Task prompt ▸
Wherever the string "predicted" appears in a line of the listing below, report that line.

┌────────

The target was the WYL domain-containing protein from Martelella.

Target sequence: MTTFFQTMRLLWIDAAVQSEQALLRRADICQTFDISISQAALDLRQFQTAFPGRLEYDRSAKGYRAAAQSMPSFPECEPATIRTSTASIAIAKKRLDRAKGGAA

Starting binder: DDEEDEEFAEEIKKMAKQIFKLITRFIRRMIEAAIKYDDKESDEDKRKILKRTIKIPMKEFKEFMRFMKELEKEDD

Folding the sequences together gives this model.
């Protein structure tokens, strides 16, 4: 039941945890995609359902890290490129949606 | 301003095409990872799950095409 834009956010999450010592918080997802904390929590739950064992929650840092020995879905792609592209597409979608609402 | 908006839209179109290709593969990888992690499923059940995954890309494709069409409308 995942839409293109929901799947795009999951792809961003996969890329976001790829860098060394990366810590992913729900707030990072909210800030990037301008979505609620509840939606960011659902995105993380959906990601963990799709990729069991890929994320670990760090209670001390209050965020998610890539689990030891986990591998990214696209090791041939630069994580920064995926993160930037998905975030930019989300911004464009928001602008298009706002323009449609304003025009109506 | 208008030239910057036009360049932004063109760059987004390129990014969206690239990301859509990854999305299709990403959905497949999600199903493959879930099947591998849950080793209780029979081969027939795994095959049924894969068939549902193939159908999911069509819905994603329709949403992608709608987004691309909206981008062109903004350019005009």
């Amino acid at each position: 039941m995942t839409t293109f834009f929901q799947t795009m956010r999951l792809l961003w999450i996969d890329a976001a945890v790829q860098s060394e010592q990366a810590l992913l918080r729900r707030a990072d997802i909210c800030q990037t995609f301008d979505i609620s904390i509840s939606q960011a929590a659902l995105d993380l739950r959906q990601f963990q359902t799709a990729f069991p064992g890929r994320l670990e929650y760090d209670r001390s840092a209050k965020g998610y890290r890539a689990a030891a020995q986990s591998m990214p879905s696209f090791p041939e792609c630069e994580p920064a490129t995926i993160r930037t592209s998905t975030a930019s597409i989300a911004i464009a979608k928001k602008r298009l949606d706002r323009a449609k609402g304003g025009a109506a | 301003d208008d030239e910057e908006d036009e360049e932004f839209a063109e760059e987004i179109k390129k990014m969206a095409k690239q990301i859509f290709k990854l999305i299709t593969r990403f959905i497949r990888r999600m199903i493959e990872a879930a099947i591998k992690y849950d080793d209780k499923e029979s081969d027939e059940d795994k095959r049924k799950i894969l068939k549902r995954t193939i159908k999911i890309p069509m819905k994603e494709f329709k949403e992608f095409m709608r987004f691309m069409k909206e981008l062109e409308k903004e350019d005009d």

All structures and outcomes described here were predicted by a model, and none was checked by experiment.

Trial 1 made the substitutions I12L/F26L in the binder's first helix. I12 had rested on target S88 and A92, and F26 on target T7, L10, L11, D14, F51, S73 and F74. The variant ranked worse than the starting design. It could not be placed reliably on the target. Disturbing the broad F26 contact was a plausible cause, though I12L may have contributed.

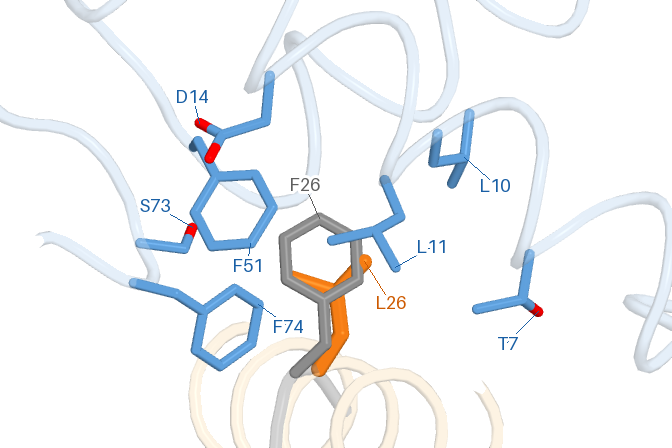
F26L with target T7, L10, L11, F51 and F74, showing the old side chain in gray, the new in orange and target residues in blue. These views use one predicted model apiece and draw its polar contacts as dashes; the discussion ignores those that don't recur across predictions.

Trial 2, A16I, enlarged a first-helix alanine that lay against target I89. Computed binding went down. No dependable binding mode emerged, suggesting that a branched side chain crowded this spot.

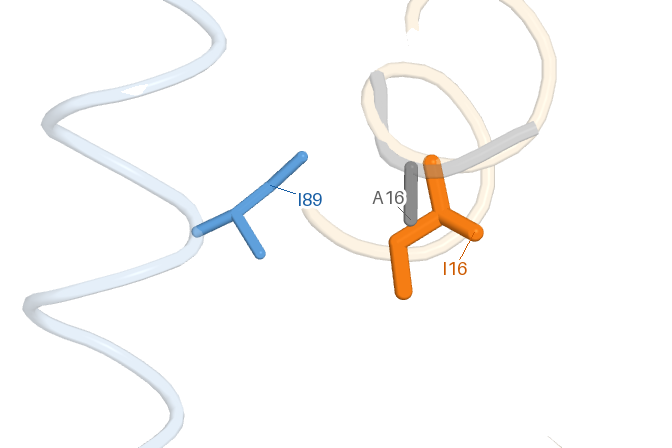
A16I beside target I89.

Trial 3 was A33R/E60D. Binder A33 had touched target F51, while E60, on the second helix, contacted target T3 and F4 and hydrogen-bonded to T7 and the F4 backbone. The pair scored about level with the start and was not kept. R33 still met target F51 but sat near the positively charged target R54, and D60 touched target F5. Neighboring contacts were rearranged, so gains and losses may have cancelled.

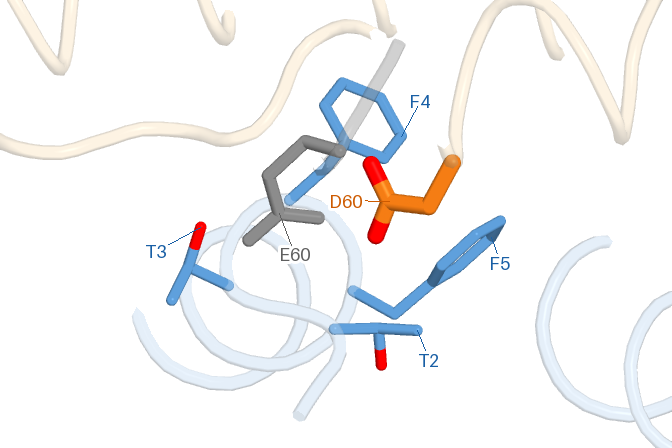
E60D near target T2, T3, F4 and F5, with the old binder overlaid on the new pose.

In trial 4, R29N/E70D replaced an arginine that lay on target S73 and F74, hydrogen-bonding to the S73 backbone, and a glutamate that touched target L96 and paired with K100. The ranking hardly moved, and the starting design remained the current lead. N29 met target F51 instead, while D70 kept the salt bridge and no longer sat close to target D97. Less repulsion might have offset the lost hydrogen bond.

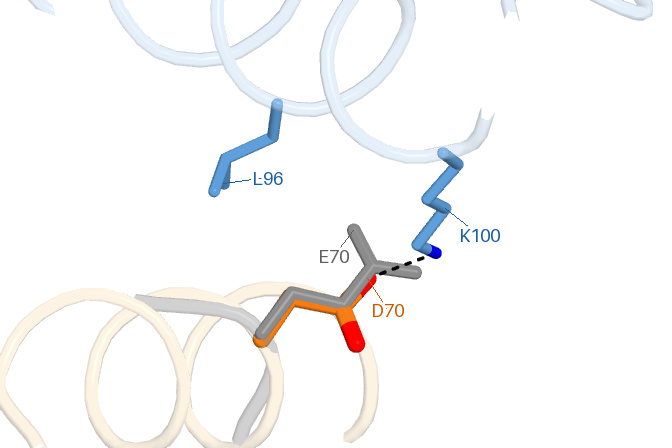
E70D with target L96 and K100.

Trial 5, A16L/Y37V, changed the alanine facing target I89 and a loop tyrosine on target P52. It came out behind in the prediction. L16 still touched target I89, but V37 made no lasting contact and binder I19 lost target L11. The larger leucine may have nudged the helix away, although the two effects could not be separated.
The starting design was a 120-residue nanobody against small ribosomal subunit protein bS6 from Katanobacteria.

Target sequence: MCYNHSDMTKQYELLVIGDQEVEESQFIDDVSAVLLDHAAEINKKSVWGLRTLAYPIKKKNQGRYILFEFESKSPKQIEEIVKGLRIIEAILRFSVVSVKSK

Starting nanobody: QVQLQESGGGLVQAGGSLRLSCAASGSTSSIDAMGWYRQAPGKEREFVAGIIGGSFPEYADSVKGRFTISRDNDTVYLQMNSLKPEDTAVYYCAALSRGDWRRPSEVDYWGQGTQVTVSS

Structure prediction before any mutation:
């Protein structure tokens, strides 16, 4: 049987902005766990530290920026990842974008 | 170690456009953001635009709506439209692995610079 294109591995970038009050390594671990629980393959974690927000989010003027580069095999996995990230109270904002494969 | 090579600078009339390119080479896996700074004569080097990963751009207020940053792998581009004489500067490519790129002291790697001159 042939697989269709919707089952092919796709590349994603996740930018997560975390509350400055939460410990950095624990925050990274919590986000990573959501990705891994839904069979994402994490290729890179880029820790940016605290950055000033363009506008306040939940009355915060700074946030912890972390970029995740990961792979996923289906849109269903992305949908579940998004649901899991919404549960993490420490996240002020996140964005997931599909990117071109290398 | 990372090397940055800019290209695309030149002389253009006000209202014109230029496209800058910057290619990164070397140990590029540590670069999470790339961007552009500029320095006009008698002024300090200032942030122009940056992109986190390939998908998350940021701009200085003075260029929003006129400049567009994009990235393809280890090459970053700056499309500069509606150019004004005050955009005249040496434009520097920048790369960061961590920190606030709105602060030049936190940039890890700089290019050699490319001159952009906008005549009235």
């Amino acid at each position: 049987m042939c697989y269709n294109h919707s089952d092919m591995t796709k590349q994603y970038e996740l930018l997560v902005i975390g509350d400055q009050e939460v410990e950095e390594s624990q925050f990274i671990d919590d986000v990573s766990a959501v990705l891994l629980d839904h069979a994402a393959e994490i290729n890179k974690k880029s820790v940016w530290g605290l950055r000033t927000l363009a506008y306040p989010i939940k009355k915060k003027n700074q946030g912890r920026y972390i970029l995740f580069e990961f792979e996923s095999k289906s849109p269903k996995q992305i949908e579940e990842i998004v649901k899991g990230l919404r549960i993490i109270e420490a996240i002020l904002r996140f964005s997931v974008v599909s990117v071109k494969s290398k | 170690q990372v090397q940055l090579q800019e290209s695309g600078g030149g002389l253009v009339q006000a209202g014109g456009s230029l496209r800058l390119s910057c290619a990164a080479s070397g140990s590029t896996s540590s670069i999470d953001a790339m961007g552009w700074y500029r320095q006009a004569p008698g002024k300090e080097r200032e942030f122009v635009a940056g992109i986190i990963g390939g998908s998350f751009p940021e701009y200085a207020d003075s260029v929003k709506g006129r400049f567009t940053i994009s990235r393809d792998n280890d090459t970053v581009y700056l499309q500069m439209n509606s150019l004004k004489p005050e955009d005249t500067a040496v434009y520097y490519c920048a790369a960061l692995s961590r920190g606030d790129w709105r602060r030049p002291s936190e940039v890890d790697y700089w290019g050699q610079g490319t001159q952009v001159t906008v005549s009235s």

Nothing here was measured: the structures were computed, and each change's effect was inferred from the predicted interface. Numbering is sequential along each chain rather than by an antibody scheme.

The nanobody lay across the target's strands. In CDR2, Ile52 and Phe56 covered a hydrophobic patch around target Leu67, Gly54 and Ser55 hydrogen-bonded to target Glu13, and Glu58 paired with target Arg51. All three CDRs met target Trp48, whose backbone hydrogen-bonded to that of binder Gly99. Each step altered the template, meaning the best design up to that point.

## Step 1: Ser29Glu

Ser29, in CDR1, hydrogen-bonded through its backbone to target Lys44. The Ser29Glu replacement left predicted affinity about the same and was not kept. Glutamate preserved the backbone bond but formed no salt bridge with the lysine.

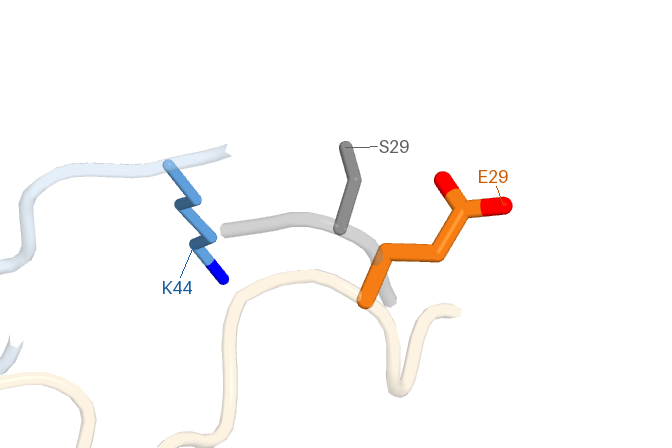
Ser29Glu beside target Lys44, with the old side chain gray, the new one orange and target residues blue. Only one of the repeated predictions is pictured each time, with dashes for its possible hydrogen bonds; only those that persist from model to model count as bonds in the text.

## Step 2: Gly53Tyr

└────────

Solved exercise ▸
All structures and outcomes described here were predicted by a model, and none was checked by experiment.
F26L with target T7, L10, L11, F51 and F74, showing the old side chain in gray, the new in orange and target residues in blue. These views use one predicted model apiece and draw its polar contacts as dashes; the discussion ignores those that don't recur across predictions.
Nothing here was measured: the structures were computed, and each change's effect was inferred from the predicted interface. Numbering is sequential along each chain rather than by an antibody scheme.
Ser29, in CDR1, hydrogen-bonded through its backbone to target Lys44. The Ser29Glu replacement left predicted affinity about the same and was not kept. Glutamate preserved the backbone bond but formed no salt bridge with the lysine.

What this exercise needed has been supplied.